9 Useful Tips to Prevent and Fight Enamel Erosion

acid erosion

Many people don’t know that tooth enamel is the strongest substance in the body. This outer layer of your teeth acts to protect the teeth from daily wear and tear, and this also prevents your teeth from being too sensitive to hot and cold.

Substances that can also damage your teeth are kept at bay, including acids and chemicals.

But many people want to know how to prevent enamel erosion because modern eating habits lead to the enamel wearing and eroding over time. When the enamel erodes, you’re more susceptible to tooth decay and cavities – ouch.

The best way to prevent enamel erosion is to keep a close eye on your eating habits.

9 Tips to Prevent Enamel Erosion

Soda can cause acid erosion.

Soda can cause acid erosion.

Preventing erosion of your tooth enamel always starts with your diet.
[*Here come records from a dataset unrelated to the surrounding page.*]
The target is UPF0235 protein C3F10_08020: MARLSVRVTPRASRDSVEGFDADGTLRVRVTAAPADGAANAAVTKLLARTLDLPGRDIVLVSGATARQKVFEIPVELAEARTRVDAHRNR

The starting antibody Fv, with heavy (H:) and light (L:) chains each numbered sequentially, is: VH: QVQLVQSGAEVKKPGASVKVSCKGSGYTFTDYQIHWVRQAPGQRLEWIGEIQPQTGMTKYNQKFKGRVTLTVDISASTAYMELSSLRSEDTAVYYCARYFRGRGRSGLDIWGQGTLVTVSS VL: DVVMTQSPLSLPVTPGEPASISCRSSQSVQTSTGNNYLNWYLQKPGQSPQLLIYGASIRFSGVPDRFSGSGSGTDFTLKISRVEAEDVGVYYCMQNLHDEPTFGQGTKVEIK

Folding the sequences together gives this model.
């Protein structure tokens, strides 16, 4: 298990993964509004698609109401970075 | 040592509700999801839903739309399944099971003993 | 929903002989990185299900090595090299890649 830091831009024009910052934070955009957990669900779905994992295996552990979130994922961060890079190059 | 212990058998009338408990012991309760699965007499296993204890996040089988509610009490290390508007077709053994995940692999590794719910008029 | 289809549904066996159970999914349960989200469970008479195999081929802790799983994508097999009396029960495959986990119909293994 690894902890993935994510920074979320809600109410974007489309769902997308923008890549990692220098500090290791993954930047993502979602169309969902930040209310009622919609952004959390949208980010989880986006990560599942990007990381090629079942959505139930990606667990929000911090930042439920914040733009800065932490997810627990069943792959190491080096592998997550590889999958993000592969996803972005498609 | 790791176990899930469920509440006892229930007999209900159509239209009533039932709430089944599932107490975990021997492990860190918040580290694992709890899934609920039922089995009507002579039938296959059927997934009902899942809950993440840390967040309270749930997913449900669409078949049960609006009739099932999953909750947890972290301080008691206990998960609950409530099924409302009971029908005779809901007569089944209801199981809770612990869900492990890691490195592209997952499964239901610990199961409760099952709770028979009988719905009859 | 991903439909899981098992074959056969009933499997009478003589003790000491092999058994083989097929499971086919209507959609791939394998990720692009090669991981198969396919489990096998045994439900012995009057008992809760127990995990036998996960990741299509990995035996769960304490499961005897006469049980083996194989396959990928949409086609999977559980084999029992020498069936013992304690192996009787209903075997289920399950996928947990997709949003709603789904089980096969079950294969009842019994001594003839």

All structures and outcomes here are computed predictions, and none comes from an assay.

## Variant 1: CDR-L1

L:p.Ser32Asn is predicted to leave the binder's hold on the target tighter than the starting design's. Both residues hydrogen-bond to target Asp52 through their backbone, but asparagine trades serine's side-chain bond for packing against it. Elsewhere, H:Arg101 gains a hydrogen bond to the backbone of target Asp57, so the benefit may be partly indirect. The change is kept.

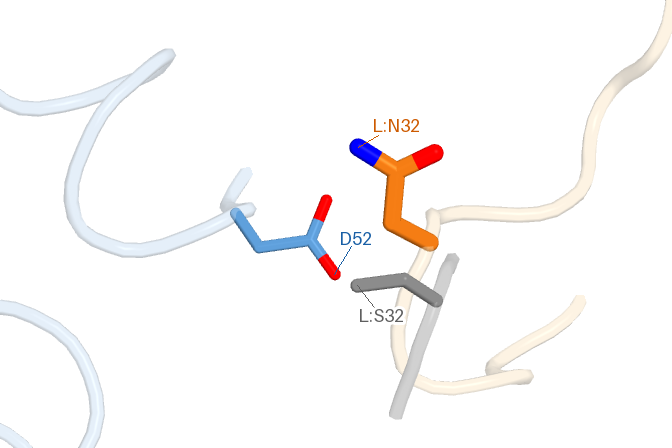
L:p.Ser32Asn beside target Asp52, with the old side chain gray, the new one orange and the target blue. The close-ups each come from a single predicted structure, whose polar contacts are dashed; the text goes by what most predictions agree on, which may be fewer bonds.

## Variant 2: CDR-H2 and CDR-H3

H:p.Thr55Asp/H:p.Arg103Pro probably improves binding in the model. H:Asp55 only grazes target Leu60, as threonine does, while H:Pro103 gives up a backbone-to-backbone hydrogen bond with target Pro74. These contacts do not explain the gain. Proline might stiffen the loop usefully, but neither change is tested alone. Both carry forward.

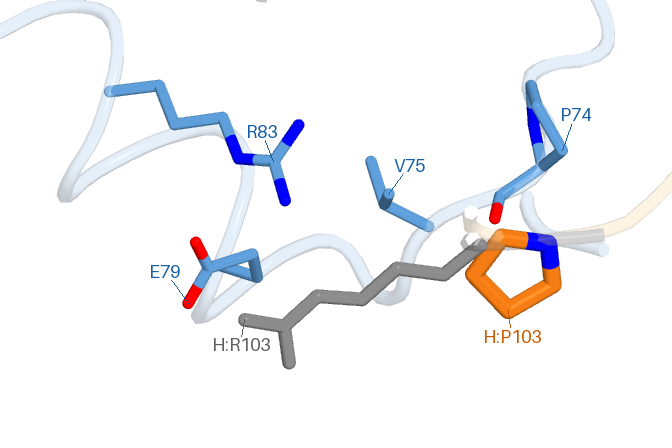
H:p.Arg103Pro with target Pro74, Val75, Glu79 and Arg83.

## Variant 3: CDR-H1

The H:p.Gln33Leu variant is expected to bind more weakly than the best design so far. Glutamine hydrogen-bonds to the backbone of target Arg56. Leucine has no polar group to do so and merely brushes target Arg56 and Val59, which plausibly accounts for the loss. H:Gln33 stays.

A few tips that will lead to healthy teeth free from enamel erosion include:

  1. Avoid Carbonated Drinks: Sodas are filled with high acidity levels, which will wear down the enamel on your teeth. Lowering your consumption of carbonated drinks is recommended, and if possible, drink these drinks through a straw so that the liquid doesn’t make contact with the teeth.
  2. Avoid Holding Acidic Drinks in Your Mouth: People will often swish acidic drinks in their mouth, and some people even hold the liquid in their mouth. Avoiding prolonged contact with these acidic drinks is recommended. Orange juice, which may be healthy, is also very acidic and should be limited whenever possible.
  3. Eat Cheese and Milk: If you eat something that is acidic, you can drink milk or eat cheese to help neutralize the acid. This can also be done with other non-acidic foods, but cheese will often cover the teeth and stick to it, helping to remove additional acid in the process.
  4. Wait to Brush Your Teeth: Your first instinct after eating or drinking something acidic may be to brush your teeth. And this makes sense because brushing helps remove substances from the teeth. The problem is that the acid makes the teeth soften, which when brushed actually damages the tooth enamel. So, it’s best to wait 30 – 60 minutes after eating or drinking something acidic before brushing.
  5. Brush with Fluoride: Fluoride is in many country’s water as an additive, and you’ll find countless fluoride toothpaste options in your local store. Brushing with fluoride will act as an extra barrier against acid erosion.
  6. Make Regular Dental Visits: Clean, healthy teeth are often better cared for when a person goes to the dentist regularly. A dental visit every 6 months will help you better protect your teeth from further erosion, too.
  7. Treat Disorders: Acid reflux, bulimia, GERD and alcoholism can attribute to the loss of tooth enamel. Treatment for these disorders will help you combat loss of tooth enamel.
  8. Chew Sugar-free Gum: Sugar-free gum may be the last thing on your mind, and in most cases, gum isn’t the best option for healthy teeth. But this doesn’t mean that gum is all bad. While sugar can be an enemy for your teeth, sugar-free gum has the benefit of increasing the amount of salvia in your mouth. Salvia helps wash away the acid on the teeth and actually contains key minerals which will strengthen your pearly whites.
  9. Rinse Your Mouth With Water: If you do have something acidic, rinse your mouth out with water afterwards. The water will help wash away some of the acid on the teeth, helping to further protect your teeth from enamel erosion.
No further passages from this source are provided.